WNRC-LP
- Dudley, Massachusetts; United States;
- Broadcast area: Worcester County, Massachusetts
- Frequency: 97.5 MHz
- Branding: 97.5 WNRC

Programming
- Format: College

Ownership
- Owner: Nichols College

History
- First air date: February 2005
- Call sign meaning: Nichols Radio Club

Technical information
- Licensing authority: FCC
- Facility ID: 133676
- Class: L1
- ERP: 31 watts
- HAAT: 52.7 meters (173 ft)
- Transmitter coordinates: 42°02′40″N 71°55′52″W﻿ / ﻿42.04444°N 71.93111°W

Links
- Public license information: LMS
- Webcast: Listen live
- Website: wnrc.nichols.edu

= WNRC-LP =

WNRC-LP (97.5 FM) is a radio station licensed to serve Dudley, Massachusetts. The station is owned by Nichols College.

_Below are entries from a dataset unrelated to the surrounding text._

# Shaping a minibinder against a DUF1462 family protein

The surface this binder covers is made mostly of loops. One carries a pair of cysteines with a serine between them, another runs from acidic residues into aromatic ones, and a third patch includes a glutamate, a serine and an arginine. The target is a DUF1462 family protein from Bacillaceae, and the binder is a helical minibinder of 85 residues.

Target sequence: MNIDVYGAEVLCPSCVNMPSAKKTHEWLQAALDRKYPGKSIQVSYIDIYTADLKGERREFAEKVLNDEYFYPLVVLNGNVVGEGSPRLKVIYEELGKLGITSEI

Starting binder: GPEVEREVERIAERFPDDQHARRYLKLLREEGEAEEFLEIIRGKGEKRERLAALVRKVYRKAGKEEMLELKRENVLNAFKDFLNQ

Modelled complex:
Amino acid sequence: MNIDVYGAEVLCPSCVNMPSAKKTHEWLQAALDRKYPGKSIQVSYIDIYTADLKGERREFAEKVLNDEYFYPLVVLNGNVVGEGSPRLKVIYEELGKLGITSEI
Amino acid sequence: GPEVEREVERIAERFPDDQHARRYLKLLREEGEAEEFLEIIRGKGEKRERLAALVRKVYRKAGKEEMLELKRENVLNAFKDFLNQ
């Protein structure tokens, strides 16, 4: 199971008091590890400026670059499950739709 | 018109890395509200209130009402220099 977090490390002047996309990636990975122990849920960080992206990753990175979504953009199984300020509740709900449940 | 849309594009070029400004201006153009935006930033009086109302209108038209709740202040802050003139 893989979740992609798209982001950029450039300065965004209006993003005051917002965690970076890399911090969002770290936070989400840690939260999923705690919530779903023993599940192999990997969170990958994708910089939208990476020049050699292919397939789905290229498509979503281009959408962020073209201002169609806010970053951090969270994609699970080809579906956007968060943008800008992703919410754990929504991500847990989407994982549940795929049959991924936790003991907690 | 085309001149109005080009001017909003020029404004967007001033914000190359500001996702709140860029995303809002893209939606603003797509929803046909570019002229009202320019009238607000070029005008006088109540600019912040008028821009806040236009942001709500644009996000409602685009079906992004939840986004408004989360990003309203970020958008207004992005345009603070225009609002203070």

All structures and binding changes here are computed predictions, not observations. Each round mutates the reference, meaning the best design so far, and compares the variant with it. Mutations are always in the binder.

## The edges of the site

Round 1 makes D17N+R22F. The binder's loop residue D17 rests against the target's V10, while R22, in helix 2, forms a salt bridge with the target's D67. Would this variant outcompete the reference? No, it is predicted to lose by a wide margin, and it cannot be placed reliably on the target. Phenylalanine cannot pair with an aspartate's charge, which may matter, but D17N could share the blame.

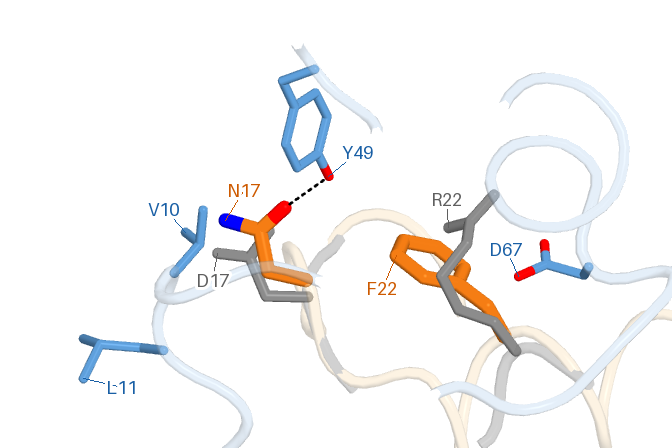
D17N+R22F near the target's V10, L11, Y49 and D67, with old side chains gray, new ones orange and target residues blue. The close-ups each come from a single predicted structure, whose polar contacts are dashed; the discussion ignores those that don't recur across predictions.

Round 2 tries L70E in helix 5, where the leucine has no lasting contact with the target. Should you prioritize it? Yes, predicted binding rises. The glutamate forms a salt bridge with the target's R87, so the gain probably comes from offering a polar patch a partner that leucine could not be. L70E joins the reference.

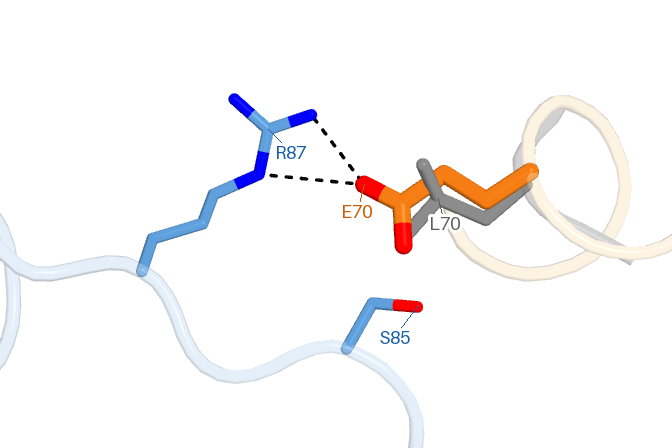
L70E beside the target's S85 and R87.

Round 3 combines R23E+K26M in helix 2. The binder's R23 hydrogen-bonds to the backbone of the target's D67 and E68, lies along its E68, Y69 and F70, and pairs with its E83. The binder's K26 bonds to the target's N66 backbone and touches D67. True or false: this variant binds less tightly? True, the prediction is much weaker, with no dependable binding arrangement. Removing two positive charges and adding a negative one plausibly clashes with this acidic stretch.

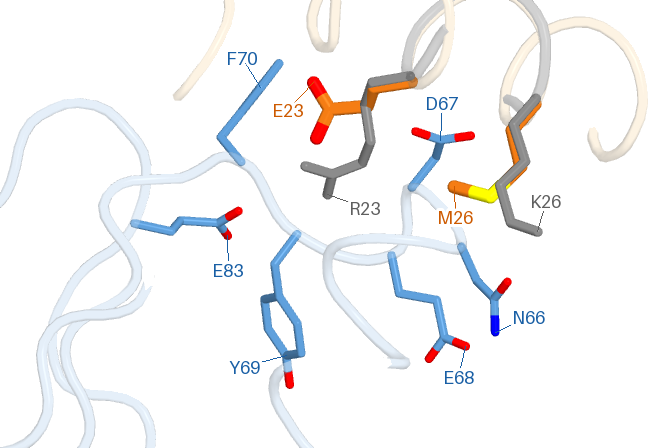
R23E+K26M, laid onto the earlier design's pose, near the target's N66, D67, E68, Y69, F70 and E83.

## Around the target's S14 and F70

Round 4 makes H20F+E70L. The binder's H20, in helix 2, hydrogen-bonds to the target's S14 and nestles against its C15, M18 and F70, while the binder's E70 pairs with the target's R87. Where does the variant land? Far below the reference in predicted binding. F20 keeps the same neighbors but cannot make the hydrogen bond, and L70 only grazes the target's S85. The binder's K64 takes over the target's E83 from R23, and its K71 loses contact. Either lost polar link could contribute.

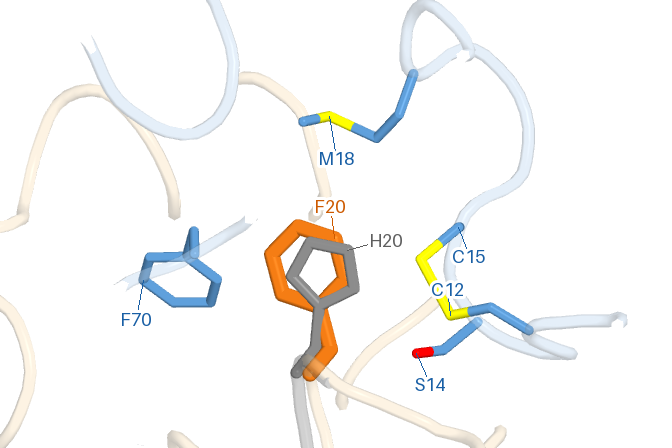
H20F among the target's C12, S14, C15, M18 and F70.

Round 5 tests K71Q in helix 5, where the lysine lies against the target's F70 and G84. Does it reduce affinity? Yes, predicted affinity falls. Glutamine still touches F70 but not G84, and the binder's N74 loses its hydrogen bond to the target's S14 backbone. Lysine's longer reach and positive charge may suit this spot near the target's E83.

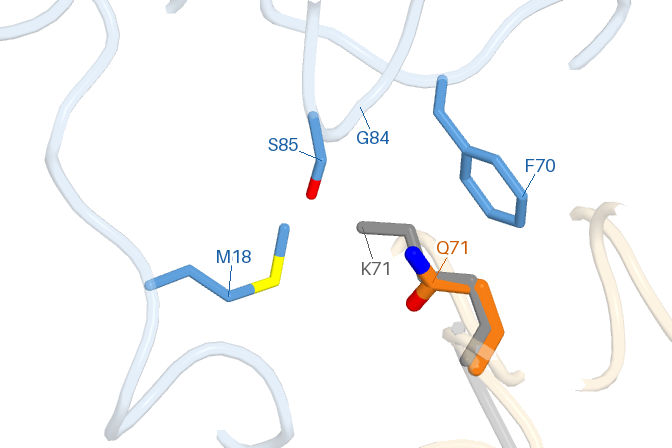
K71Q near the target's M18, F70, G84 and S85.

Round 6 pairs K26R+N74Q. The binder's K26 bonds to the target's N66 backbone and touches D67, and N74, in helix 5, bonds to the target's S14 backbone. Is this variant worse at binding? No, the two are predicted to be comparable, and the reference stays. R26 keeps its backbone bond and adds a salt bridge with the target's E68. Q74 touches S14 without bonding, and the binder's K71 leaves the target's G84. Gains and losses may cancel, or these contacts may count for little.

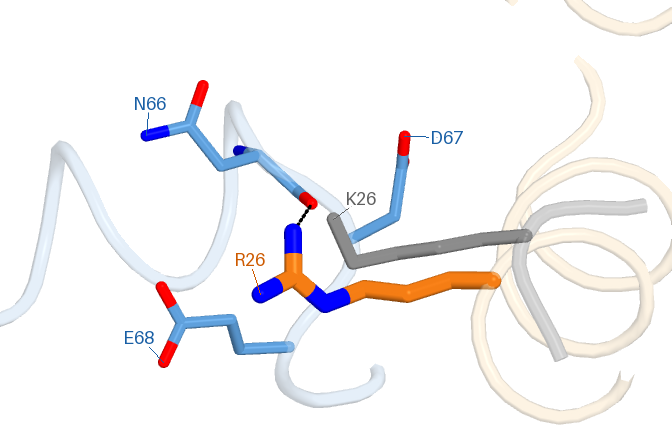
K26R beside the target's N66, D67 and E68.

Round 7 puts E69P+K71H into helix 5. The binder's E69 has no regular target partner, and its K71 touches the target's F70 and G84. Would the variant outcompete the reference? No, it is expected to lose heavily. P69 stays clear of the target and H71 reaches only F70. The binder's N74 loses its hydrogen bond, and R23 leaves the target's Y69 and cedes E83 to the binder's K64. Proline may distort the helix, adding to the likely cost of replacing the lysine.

It airs a college radio format, 24/7 in stereo.

The station was assigned the WNRC-LP call letters by the Federal Communications Commission on September 1, 2005. This low-power station replaces a 15-watt class-D "full power" FM station known as WNRC that had been licensed to Nichols College; that station is now WXRB.